Jun 1 2012
By Piriya Mahendra
Asymptomatic patients identified as high-risk by exercise echocardiography (ExE) after coronary revascularization and may not necessarily benefit from repeat revascularization, researchers say.
From a health economic standpoint, the appropriateness of such testing must be carefully reviewed, remark Thomas Marwick (Cleveland Clinic, Ohio, USA) and co-authors in the Archives of Internal Medicine.
Exercise electrocardiography was performed in 2105 patients with a mean age of 64 years, of whom 310 (15%) were women. Of these patients, 845 (40%) had a history of myocardial infarction, 1143 (54%) had previously undergone percutaneous coronary intervention (PCI), and 962 (46%) had previously undergone coronary artery bypass graft surgery (CABG).
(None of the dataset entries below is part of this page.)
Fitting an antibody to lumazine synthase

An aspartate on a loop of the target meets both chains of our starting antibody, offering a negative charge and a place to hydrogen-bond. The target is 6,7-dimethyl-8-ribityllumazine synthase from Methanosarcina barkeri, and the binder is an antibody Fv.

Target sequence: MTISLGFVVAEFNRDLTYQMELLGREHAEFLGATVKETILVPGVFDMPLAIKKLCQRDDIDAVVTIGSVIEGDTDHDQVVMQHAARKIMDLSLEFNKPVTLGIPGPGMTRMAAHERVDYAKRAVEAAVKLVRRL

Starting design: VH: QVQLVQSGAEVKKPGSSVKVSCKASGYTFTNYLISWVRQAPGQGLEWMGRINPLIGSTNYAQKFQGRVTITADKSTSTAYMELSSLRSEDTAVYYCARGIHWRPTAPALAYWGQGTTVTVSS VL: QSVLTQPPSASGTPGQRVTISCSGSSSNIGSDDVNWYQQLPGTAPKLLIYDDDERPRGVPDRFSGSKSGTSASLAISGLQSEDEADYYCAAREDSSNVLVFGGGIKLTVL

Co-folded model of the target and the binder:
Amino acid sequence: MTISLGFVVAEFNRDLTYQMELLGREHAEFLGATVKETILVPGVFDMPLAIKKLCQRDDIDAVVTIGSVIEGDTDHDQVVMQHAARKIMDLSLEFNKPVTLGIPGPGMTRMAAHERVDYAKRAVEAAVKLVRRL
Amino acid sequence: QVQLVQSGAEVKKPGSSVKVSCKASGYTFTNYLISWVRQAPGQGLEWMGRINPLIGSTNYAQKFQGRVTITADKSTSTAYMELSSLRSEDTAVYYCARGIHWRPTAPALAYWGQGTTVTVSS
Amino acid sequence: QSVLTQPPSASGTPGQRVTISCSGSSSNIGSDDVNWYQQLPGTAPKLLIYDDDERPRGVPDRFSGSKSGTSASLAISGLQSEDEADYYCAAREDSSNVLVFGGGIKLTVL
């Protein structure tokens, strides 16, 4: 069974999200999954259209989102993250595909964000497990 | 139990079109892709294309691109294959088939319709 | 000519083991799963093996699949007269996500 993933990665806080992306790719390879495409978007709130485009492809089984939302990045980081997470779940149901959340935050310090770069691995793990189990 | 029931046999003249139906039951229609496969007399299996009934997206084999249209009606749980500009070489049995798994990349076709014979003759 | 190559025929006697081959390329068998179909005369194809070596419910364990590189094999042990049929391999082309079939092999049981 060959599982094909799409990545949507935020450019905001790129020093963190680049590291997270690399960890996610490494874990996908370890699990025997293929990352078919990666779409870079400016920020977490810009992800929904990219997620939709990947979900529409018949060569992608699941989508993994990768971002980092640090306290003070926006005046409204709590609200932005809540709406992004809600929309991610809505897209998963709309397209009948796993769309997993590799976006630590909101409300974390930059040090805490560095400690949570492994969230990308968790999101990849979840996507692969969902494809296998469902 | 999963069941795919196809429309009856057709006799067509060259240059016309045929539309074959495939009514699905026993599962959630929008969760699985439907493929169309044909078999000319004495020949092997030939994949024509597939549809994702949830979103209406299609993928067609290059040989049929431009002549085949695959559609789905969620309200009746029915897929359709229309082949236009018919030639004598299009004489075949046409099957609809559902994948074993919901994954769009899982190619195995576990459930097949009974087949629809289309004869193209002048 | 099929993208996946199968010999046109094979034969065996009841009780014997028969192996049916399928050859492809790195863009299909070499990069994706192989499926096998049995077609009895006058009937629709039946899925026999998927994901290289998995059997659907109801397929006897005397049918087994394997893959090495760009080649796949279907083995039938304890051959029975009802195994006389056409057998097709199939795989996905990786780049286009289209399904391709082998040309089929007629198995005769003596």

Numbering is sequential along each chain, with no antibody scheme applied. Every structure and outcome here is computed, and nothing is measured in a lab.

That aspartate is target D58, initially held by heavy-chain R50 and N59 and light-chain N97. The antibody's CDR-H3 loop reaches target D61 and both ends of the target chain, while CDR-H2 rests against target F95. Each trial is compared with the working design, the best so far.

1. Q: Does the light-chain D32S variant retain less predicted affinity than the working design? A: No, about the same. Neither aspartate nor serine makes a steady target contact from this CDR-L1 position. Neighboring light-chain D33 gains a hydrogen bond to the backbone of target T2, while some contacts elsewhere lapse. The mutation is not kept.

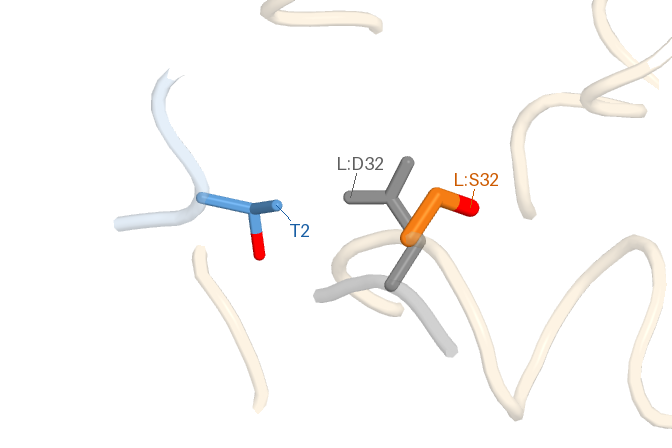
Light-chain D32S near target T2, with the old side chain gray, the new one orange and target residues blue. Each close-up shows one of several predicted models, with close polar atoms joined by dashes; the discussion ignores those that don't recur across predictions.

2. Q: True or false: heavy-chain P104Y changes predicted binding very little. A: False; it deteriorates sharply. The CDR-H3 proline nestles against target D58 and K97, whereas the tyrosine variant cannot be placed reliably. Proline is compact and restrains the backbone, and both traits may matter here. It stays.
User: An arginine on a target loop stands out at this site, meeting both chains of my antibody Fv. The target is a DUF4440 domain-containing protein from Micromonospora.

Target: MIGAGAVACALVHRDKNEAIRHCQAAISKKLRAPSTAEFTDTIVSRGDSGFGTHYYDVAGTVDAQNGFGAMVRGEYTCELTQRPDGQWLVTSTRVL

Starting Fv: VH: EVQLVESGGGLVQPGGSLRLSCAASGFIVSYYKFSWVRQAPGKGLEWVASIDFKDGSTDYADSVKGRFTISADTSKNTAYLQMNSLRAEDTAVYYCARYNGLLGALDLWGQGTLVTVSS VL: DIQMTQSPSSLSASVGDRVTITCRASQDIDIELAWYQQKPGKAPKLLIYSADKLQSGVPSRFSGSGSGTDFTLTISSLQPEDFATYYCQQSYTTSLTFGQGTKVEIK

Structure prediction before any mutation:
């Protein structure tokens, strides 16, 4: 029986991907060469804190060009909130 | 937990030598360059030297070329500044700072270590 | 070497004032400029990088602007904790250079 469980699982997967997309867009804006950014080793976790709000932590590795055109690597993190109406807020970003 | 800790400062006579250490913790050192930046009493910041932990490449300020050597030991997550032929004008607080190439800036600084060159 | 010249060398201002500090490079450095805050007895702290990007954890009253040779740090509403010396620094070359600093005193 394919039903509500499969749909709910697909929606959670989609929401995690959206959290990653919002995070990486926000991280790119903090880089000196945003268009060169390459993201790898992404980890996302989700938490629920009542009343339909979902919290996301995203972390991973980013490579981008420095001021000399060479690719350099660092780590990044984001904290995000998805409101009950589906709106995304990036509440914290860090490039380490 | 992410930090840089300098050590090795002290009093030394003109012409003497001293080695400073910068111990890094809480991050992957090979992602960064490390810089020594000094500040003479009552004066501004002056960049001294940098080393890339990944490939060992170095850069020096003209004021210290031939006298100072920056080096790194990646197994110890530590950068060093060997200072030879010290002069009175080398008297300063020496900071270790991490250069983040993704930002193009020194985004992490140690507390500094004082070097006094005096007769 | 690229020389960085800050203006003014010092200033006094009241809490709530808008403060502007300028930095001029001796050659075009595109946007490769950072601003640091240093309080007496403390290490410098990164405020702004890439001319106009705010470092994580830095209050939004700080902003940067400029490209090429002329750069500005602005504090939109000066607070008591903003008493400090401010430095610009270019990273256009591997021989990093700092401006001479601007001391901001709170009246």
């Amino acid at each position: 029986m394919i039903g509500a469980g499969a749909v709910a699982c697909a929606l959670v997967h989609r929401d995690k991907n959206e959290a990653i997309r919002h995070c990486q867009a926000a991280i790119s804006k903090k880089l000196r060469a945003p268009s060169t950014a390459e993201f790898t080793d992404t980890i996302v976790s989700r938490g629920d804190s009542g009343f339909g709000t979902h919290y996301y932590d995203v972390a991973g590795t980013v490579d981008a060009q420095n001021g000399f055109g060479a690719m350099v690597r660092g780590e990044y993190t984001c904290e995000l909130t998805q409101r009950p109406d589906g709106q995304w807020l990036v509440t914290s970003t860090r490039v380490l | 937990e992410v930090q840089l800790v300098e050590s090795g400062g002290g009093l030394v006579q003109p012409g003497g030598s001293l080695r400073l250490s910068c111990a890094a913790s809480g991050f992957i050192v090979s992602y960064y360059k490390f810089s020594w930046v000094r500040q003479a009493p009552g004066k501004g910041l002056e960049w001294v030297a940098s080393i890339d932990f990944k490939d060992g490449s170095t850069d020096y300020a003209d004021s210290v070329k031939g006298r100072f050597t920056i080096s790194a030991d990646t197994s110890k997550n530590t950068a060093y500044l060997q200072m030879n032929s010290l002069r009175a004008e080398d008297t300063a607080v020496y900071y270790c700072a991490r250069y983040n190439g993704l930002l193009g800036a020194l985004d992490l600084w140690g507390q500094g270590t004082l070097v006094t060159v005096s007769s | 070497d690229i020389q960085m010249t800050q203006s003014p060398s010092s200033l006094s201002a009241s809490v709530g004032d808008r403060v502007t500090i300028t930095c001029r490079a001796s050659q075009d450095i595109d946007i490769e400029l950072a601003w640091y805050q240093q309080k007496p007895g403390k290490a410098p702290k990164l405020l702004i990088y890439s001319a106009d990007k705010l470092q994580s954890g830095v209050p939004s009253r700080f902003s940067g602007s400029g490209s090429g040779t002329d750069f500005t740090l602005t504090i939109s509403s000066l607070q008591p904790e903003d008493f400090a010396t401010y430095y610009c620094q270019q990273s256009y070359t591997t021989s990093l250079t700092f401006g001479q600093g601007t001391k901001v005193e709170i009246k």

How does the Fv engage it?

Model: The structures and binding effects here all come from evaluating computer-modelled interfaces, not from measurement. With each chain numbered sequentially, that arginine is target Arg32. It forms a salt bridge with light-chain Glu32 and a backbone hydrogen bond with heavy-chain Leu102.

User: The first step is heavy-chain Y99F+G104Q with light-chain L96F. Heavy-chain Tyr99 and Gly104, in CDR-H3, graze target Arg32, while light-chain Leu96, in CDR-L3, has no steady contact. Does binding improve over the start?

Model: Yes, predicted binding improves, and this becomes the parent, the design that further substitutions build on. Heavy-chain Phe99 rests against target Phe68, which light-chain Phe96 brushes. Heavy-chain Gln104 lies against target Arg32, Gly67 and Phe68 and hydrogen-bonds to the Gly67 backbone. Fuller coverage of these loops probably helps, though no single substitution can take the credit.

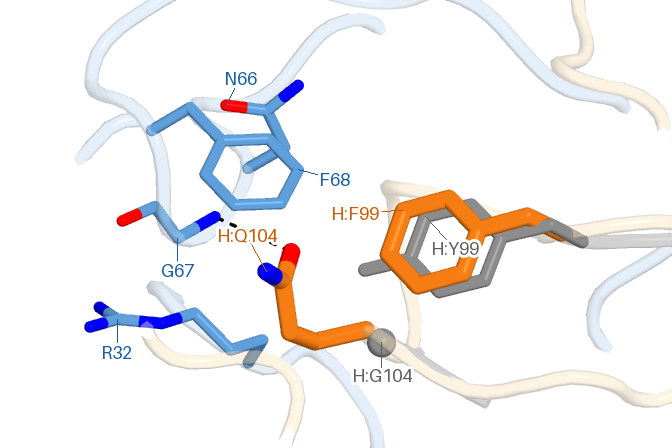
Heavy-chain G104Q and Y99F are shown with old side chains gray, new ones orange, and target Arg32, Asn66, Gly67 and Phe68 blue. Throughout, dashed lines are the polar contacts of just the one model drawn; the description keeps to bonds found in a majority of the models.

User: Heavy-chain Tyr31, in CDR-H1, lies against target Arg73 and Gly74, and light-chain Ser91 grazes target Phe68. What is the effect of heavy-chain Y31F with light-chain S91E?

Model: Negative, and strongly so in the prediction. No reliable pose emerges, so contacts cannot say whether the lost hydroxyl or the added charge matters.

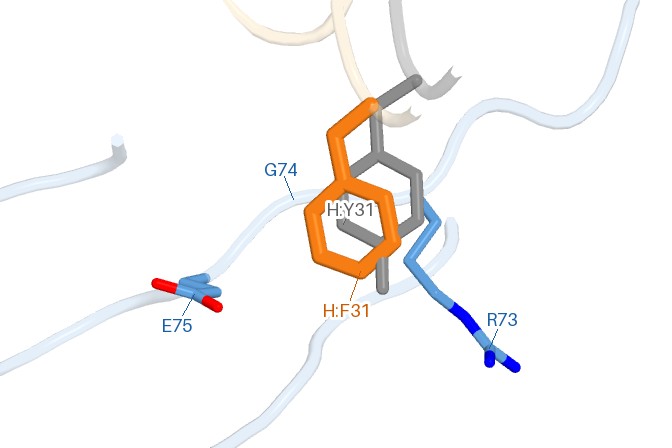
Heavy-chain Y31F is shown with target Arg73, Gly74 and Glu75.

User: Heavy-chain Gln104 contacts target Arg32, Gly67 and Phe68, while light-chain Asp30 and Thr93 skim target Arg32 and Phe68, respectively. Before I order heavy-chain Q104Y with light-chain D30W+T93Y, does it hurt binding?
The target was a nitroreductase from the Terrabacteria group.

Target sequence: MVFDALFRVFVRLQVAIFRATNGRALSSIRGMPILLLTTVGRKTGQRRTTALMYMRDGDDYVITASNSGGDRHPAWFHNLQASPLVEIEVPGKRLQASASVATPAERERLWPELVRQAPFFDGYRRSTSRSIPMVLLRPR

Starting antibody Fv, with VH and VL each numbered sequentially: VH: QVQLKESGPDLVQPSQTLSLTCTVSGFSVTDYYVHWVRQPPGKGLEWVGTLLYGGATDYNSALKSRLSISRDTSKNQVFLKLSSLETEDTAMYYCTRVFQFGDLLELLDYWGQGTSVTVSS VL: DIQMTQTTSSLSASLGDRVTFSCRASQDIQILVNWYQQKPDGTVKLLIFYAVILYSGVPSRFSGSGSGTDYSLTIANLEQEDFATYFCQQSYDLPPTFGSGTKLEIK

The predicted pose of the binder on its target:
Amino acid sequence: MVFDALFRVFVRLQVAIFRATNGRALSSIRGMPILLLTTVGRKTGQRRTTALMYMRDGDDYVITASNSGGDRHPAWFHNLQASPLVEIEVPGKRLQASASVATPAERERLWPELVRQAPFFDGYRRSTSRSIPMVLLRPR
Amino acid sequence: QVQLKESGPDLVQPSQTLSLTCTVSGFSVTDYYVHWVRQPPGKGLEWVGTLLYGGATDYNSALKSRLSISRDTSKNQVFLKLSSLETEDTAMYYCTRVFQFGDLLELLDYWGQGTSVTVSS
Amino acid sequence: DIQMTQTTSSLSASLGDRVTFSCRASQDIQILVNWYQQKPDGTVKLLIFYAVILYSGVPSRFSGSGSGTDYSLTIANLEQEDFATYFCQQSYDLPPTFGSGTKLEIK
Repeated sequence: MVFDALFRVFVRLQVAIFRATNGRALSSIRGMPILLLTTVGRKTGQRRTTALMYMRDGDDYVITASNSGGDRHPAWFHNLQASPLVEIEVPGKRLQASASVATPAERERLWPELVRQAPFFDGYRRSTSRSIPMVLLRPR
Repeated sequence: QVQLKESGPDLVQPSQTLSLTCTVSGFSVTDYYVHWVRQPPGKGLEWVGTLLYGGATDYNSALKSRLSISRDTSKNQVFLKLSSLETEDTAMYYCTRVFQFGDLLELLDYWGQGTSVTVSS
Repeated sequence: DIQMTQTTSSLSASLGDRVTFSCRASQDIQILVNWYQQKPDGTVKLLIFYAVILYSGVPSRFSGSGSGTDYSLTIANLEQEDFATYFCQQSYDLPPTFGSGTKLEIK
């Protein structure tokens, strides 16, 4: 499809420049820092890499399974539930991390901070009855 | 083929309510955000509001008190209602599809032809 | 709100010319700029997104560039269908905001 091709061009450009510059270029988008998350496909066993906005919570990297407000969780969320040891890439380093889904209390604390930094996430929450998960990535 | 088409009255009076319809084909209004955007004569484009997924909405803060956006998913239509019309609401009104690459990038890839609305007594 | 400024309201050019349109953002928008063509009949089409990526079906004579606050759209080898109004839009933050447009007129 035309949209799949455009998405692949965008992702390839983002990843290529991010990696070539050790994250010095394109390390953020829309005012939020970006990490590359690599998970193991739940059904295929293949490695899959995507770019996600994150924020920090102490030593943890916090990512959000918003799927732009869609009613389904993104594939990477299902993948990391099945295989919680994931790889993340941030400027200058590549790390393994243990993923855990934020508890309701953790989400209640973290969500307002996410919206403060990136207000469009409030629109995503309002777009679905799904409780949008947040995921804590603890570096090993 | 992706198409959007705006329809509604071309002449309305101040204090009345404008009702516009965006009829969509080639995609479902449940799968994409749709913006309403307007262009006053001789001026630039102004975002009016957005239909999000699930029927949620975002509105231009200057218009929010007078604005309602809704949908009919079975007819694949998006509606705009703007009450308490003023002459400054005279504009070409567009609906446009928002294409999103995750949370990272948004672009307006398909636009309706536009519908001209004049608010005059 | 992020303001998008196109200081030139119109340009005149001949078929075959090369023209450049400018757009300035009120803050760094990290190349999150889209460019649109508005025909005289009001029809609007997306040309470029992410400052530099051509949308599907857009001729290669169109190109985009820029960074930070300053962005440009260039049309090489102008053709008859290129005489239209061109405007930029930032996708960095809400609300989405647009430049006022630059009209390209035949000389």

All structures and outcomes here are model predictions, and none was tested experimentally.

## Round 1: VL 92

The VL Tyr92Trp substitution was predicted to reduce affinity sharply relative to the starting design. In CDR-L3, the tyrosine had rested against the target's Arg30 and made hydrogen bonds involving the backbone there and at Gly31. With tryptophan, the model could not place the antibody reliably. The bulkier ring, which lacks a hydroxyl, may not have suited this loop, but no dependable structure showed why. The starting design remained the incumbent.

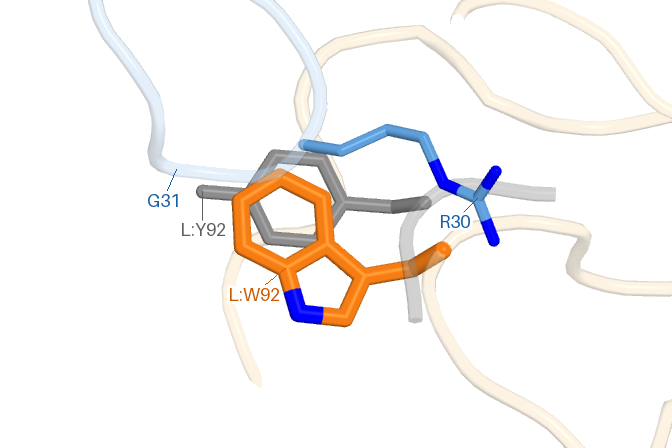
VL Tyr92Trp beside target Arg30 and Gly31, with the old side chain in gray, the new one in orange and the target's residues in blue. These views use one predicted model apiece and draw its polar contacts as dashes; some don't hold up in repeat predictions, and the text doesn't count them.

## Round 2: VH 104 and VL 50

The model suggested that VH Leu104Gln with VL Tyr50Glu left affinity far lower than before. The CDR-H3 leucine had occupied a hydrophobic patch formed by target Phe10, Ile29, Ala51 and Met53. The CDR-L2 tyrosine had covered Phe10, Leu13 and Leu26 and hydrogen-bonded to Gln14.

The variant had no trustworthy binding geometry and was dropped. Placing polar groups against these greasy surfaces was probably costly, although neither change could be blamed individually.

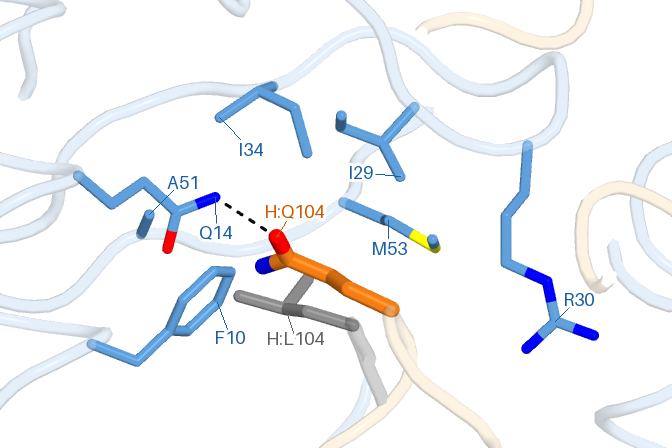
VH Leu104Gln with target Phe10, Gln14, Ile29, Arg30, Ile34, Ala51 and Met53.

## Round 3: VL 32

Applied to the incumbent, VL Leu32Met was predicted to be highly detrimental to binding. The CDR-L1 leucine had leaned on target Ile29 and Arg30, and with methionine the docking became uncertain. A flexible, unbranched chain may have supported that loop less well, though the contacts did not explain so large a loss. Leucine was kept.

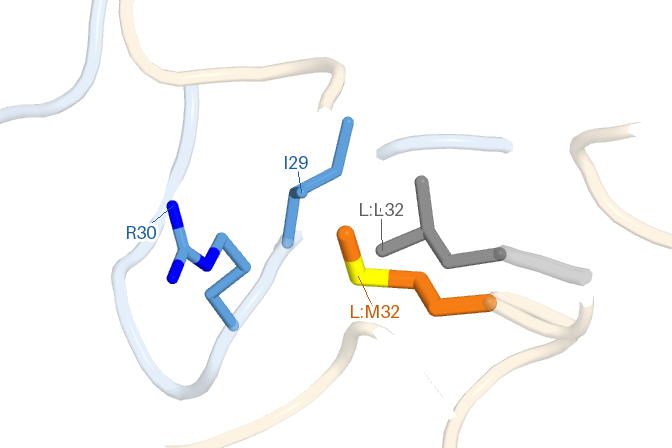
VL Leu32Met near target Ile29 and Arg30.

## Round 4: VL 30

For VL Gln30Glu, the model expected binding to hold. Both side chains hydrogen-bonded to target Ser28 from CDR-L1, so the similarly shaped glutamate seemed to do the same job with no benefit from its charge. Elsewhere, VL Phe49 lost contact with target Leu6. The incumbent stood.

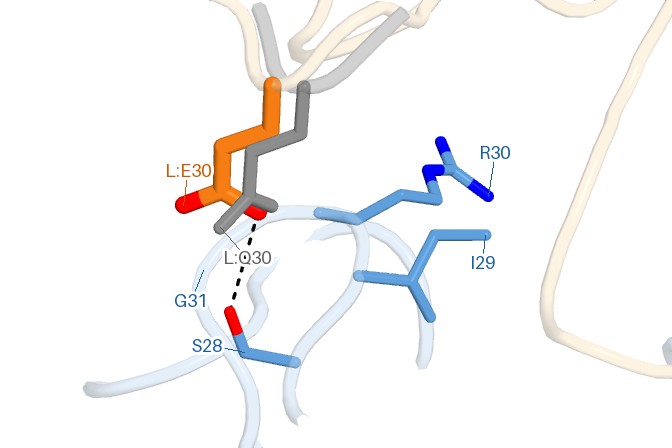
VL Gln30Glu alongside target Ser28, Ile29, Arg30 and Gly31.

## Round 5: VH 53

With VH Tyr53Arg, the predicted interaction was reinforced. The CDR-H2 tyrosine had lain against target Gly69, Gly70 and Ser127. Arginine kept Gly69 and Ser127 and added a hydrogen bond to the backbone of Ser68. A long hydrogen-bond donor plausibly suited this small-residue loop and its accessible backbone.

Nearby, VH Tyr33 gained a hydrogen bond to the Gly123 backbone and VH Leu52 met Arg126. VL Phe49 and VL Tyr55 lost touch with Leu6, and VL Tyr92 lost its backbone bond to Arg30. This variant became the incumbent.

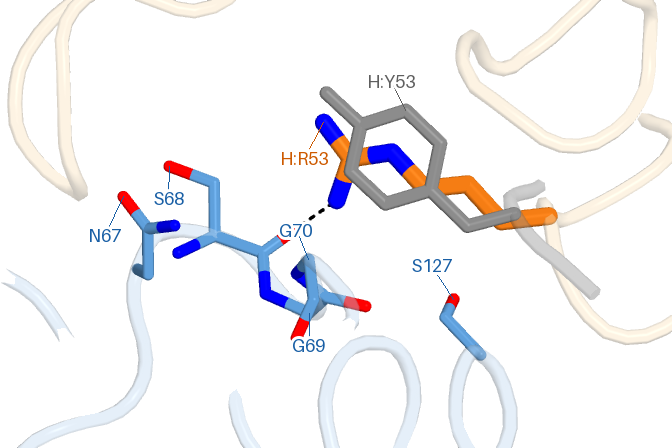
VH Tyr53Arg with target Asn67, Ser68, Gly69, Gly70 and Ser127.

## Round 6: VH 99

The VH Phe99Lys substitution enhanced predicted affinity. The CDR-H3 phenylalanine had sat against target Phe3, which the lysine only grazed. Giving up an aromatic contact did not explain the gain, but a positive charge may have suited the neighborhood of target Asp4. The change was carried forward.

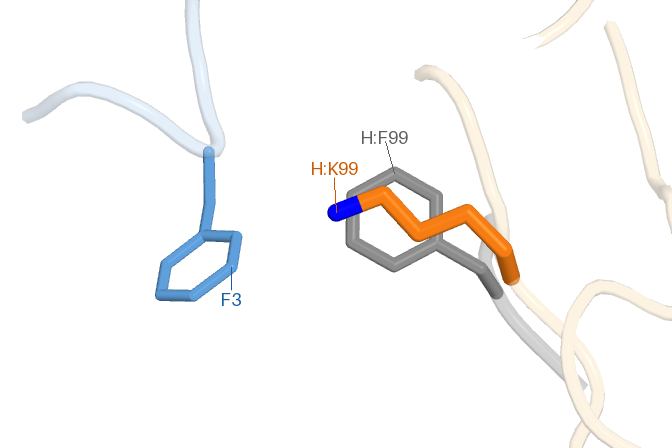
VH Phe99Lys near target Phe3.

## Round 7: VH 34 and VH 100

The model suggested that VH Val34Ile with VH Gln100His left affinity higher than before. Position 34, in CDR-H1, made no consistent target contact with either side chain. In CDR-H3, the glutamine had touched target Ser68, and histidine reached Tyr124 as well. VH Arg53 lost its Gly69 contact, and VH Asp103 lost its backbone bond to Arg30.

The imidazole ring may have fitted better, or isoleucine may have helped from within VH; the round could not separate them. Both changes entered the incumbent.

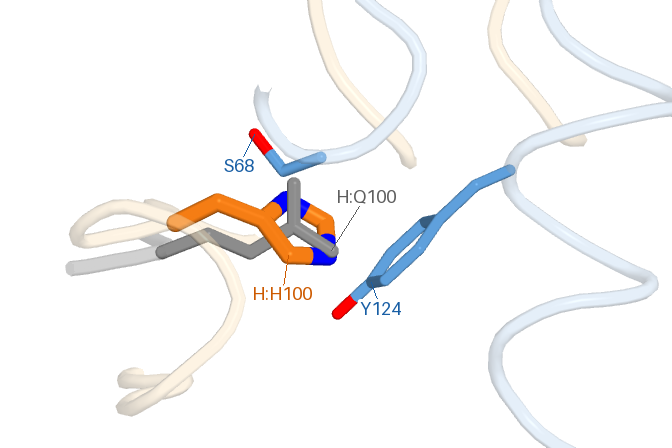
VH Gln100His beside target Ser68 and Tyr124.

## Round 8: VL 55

All patients were followed for a mean period of 5.7 years for cardiac mortality. Late exercise testing (>2 years post-PCI and >5 years post-CABG) was performed in 434 (38%) PCI patients and 435 (45%) CABG patients
Of the 262 (13%) patients with ischemia (defined as new or worsening wall motion abnormality), only 88 (34%) underwent subsequent revascularization.
Patients with ischemia on any post-revascularization ExE had significantly higher mortality than those without ischemia, at 8.0% versus 4.1% (p=0.03). Indeed, multivariate analysis showed that ischemia on ExE was strongly associated with death, at a statistically significant hazard ratio of 2.10 in patients tested early and late.
However, in nested models, clinical and stress test findings, but not echocardiographic features, were significantly associated with all-cause and cardiac mortality.
Subanalysis based on the magnitude of ischemia revealed no difference regarding benefit from revascularization.
Furthermore, looking at patients with specific single cardiac risk factors, including an ejection fraction of less than 50%, or with exercise capacity of less than 6 metabolic equivalents for task (METs), incomplete revascularization, prior heart failure or myocardial infarction, or presence of diabetes mellitus or hypertension failed to identify any subgroups of asymptomatic patients who would benefit from testing and revascularization.
In a related commentary, editorialist Mark Eisenberg (McGuill University, Quebec, Canada) says the current study provides a "compelling argument that routine periodic stress testing in asymptomatic patients following coronary revascularization is of little clinical benefit."
"Until well-supported data become available supporting such a strategy, routine testing in asymptomatic patients is probably not worth the effort," he adds.